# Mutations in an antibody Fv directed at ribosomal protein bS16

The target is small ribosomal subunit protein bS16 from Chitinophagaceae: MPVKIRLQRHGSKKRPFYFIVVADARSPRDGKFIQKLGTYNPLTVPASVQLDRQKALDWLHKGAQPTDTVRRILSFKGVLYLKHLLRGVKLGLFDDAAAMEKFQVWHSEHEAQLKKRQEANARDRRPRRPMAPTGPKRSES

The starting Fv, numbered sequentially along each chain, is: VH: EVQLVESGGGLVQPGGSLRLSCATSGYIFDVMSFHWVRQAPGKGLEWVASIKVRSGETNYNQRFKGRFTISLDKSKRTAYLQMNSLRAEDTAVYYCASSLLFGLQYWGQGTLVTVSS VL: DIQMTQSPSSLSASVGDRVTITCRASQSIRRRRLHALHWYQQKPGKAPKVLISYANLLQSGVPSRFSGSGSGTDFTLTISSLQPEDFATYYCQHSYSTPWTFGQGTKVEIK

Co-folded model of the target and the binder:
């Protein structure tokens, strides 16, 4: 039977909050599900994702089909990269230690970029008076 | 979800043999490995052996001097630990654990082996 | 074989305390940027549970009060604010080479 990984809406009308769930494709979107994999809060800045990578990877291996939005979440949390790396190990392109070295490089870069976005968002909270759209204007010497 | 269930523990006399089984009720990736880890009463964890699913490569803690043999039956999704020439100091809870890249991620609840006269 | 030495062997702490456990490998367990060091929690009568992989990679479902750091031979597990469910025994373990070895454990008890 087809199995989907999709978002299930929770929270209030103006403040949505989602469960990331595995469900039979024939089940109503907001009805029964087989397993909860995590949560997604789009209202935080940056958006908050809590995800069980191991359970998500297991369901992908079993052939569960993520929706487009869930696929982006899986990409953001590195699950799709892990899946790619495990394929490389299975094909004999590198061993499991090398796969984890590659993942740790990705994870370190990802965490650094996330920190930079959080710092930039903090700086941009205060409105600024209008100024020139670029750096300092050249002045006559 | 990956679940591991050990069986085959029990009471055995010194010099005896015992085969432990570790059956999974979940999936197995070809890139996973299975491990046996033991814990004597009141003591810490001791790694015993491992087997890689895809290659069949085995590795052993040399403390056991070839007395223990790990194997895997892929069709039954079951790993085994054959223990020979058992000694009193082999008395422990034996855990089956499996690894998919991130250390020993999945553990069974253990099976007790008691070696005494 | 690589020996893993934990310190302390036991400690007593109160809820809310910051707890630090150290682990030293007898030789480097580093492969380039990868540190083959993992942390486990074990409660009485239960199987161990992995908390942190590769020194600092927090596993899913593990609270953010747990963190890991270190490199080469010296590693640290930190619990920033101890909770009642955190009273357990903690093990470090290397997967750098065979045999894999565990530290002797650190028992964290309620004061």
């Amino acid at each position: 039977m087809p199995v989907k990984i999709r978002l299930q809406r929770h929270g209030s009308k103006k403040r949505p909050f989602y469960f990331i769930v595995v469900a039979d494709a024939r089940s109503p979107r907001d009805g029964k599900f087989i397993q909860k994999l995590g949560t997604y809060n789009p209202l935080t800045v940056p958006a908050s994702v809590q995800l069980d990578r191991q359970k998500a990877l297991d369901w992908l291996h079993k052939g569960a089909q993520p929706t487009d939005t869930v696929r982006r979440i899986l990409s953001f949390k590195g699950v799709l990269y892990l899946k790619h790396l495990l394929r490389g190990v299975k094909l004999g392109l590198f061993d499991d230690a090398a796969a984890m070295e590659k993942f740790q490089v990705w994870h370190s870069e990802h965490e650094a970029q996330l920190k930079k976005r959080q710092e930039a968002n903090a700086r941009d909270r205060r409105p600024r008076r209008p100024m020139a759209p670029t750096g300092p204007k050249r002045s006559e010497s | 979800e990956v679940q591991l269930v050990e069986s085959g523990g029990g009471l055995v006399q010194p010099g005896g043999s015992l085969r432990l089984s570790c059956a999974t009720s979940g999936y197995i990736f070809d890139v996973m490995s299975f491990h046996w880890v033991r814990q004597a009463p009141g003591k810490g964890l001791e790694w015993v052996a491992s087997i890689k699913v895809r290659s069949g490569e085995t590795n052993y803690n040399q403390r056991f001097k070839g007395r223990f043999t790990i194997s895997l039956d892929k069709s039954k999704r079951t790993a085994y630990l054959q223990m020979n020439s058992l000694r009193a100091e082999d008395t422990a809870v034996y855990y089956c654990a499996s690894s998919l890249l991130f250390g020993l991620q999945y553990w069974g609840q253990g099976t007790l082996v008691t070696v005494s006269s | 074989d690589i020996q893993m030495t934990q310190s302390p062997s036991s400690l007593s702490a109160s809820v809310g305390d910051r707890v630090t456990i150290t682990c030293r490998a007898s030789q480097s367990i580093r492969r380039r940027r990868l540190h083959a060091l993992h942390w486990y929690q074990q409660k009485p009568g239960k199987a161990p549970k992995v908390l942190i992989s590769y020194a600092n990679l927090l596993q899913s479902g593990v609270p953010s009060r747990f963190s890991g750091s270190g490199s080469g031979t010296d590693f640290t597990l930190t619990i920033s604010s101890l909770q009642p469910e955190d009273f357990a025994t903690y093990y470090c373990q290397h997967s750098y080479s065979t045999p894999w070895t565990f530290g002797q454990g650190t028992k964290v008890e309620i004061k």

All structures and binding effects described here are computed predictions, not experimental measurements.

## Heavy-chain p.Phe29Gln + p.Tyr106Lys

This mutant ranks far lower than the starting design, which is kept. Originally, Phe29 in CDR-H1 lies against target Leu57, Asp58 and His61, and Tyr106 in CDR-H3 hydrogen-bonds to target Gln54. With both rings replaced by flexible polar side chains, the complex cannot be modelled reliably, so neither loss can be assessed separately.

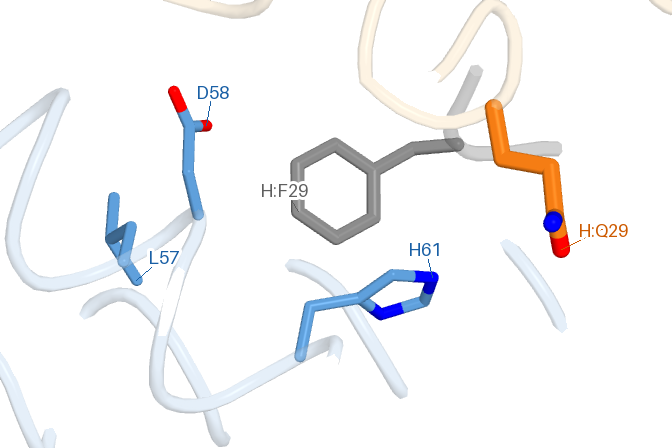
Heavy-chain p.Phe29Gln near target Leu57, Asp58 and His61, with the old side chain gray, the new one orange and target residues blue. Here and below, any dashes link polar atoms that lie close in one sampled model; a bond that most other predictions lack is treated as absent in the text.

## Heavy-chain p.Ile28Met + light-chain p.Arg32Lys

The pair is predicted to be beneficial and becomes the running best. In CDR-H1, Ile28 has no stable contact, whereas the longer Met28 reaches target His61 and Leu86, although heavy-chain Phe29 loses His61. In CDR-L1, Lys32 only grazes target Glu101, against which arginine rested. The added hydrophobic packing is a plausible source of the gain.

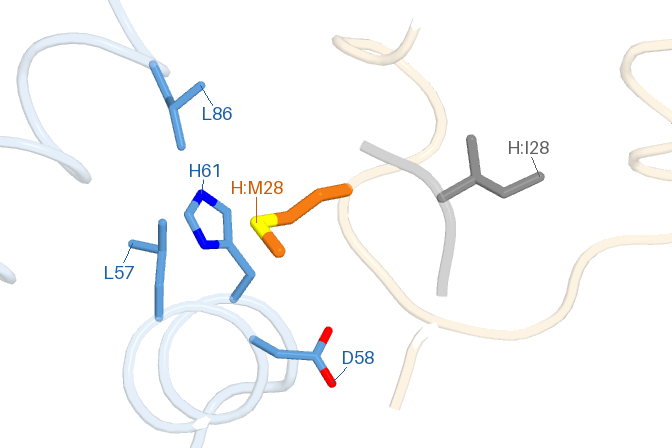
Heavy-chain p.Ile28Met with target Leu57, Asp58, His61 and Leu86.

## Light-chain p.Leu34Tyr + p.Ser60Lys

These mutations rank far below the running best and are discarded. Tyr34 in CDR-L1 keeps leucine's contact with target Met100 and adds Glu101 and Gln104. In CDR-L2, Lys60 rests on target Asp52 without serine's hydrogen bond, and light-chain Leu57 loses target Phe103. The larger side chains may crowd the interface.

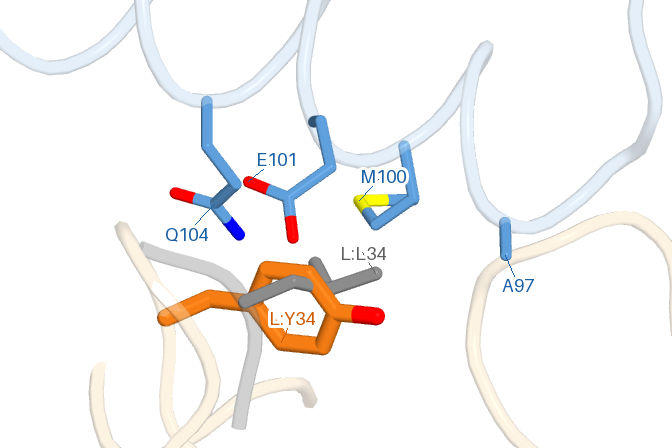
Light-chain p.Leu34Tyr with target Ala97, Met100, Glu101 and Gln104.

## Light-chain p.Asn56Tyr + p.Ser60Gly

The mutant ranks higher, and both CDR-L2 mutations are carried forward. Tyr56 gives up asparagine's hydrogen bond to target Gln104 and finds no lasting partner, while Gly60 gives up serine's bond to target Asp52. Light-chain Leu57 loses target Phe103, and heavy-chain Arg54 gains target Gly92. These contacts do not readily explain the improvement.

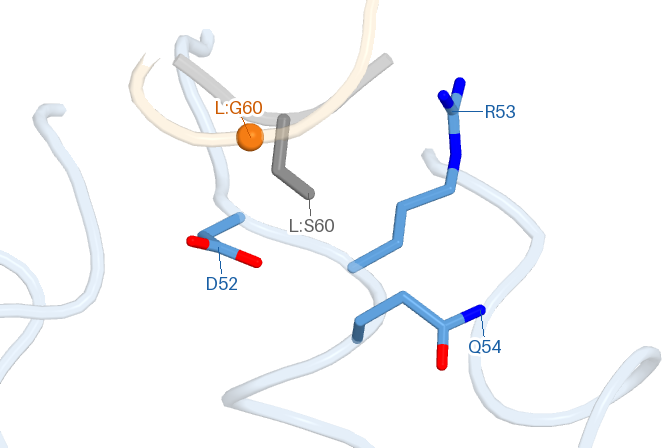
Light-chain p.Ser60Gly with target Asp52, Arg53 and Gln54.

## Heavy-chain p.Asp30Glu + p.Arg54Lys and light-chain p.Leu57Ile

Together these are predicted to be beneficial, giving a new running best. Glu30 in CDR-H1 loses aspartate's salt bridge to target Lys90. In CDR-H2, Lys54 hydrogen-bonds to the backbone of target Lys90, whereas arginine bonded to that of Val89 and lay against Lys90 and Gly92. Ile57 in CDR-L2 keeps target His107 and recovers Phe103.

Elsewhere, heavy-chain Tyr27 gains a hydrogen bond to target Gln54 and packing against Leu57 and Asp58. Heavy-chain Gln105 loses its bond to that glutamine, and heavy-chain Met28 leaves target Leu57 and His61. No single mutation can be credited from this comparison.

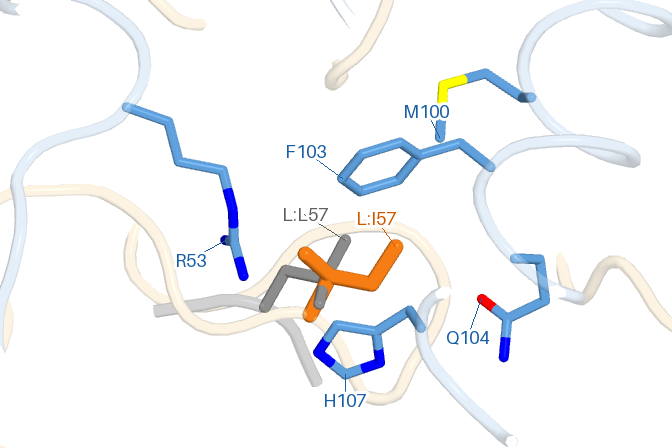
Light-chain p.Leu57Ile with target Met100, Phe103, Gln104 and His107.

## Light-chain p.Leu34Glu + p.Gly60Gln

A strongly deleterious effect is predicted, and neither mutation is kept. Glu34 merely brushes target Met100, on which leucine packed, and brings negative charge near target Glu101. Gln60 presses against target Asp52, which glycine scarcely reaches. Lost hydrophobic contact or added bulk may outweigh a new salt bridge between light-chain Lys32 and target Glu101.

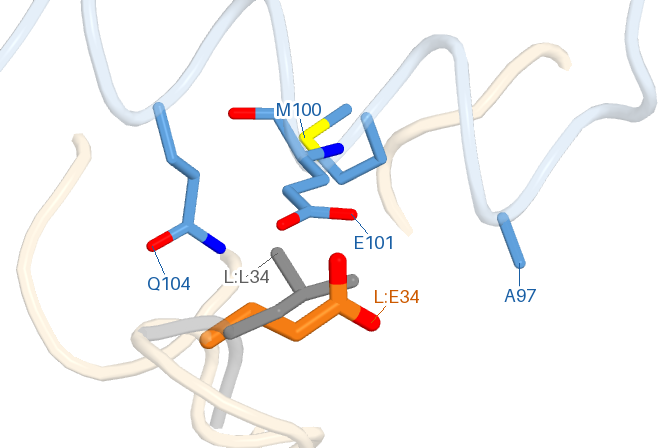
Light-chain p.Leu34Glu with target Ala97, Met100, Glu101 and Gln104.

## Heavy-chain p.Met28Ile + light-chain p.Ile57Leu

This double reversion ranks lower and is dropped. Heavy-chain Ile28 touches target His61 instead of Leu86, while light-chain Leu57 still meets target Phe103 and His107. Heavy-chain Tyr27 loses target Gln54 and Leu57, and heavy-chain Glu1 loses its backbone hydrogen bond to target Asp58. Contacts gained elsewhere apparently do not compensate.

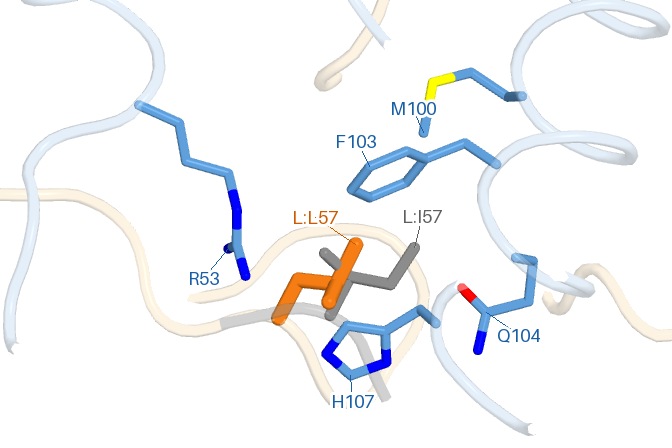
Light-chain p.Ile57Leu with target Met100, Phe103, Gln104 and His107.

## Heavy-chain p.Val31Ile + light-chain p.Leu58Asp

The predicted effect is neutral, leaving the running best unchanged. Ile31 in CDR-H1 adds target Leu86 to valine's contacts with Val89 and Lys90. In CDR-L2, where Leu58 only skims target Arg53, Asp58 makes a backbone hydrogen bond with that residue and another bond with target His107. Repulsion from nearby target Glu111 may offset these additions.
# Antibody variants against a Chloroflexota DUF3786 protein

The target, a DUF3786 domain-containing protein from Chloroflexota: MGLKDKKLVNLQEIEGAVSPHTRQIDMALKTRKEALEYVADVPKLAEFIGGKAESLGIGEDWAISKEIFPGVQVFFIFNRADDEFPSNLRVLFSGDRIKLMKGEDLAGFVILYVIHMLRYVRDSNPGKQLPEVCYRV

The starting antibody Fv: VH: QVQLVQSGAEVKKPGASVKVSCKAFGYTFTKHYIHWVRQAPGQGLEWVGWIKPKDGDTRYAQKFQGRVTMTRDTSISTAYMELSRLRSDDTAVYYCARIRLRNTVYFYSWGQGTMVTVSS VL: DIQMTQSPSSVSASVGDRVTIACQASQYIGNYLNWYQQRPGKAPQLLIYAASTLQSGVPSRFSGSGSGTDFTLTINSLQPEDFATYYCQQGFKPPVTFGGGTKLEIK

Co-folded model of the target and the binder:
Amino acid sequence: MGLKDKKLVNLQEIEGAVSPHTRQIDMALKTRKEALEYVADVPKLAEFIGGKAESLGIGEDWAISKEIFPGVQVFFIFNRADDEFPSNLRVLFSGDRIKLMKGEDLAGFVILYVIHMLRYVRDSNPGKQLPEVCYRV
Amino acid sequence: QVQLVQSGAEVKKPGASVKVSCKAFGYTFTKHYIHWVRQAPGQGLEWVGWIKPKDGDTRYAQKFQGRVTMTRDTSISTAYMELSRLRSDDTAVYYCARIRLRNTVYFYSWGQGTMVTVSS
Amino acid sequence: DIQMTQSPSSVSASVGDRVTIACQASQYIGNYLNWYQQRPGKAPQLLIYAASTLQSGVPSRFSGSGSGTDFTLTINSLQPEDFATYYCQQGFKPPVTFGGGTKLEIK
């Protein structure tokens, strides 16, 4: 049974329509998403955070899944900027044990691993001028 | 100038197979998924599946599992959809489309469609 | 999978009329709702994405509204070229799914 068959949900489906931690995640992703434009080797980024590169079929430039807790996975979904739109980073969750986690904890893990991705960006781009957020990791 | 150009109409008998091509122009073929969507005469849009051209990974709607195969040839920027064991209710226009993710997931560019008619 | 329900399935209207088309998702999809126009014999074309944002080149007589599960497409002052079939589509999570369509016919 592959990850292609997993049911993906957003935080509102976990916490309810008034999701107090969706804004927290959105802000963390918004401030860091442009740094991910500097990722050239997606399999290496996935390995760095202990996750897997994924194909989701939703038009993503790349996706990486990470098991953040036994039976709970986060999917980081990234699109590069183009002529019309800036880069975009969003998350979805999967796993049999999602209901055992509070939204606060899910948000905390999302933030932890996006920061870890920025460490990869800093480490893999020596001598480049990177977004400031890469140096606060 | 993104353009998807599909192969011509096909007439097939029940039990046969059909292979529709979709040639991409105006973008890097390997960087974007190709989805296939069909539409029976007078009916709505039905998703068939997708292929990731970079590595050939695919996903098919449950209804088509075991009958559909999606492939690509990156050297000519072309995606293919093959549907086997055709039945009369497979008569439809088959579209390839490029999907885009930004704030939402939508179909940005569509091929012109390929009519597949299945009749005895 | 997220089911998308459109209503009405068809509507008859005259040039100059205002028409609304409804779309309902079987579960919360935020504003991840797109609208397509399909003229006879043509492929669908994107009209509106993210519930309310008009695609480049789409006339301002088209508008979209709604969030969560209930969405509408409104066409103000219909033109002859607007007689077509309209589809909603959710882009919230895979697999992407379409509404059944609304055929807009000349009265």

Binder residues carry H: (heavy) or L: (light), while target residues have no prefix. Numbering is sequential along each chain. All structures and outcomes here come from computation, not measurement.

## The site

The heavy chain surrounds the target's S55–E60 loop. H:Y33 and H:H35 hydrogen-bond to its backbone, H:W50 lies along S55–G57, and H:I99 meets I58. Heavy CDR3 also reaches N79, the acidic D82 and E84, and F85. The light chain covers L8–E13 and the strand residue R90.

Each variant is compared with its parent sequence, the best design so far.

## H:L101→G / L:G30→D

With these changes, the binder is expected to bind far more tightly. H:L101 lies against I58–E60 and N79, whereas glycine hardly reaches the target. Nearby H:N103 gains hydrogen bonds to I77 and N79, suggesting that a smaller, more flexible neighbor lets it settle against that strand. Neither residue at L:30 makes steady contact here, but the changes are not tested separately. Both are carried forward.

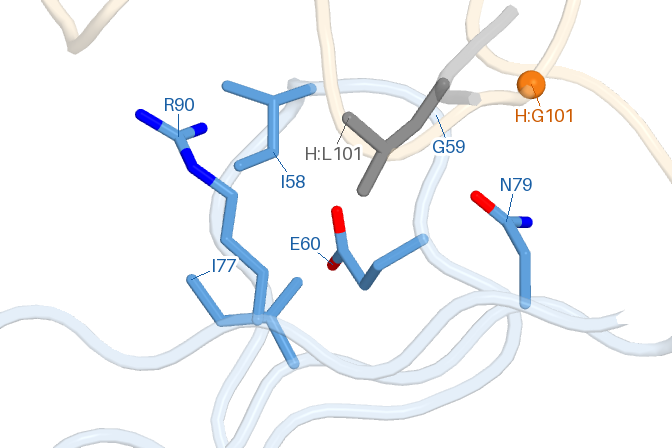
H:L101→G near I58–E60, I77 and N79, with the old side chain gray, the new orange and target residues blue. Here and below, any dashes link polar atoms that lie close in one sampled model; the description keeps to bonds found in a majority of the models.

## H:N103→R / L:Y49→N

+-------+

Each line of the data that includes "predictions" should be copied.

• _Output below_:
All structures and binding effects described here are computed predictions, not experimental measurements.
Heavy-chain p.Phe29Gln near target Leu57, Asp58 and His61, with the old side chain gray, the new one orange and target residues blue. Here and below, any dashes link polar atoms that lie close in one sampled model; a bond that most other predictions lack is treated as absent in the text.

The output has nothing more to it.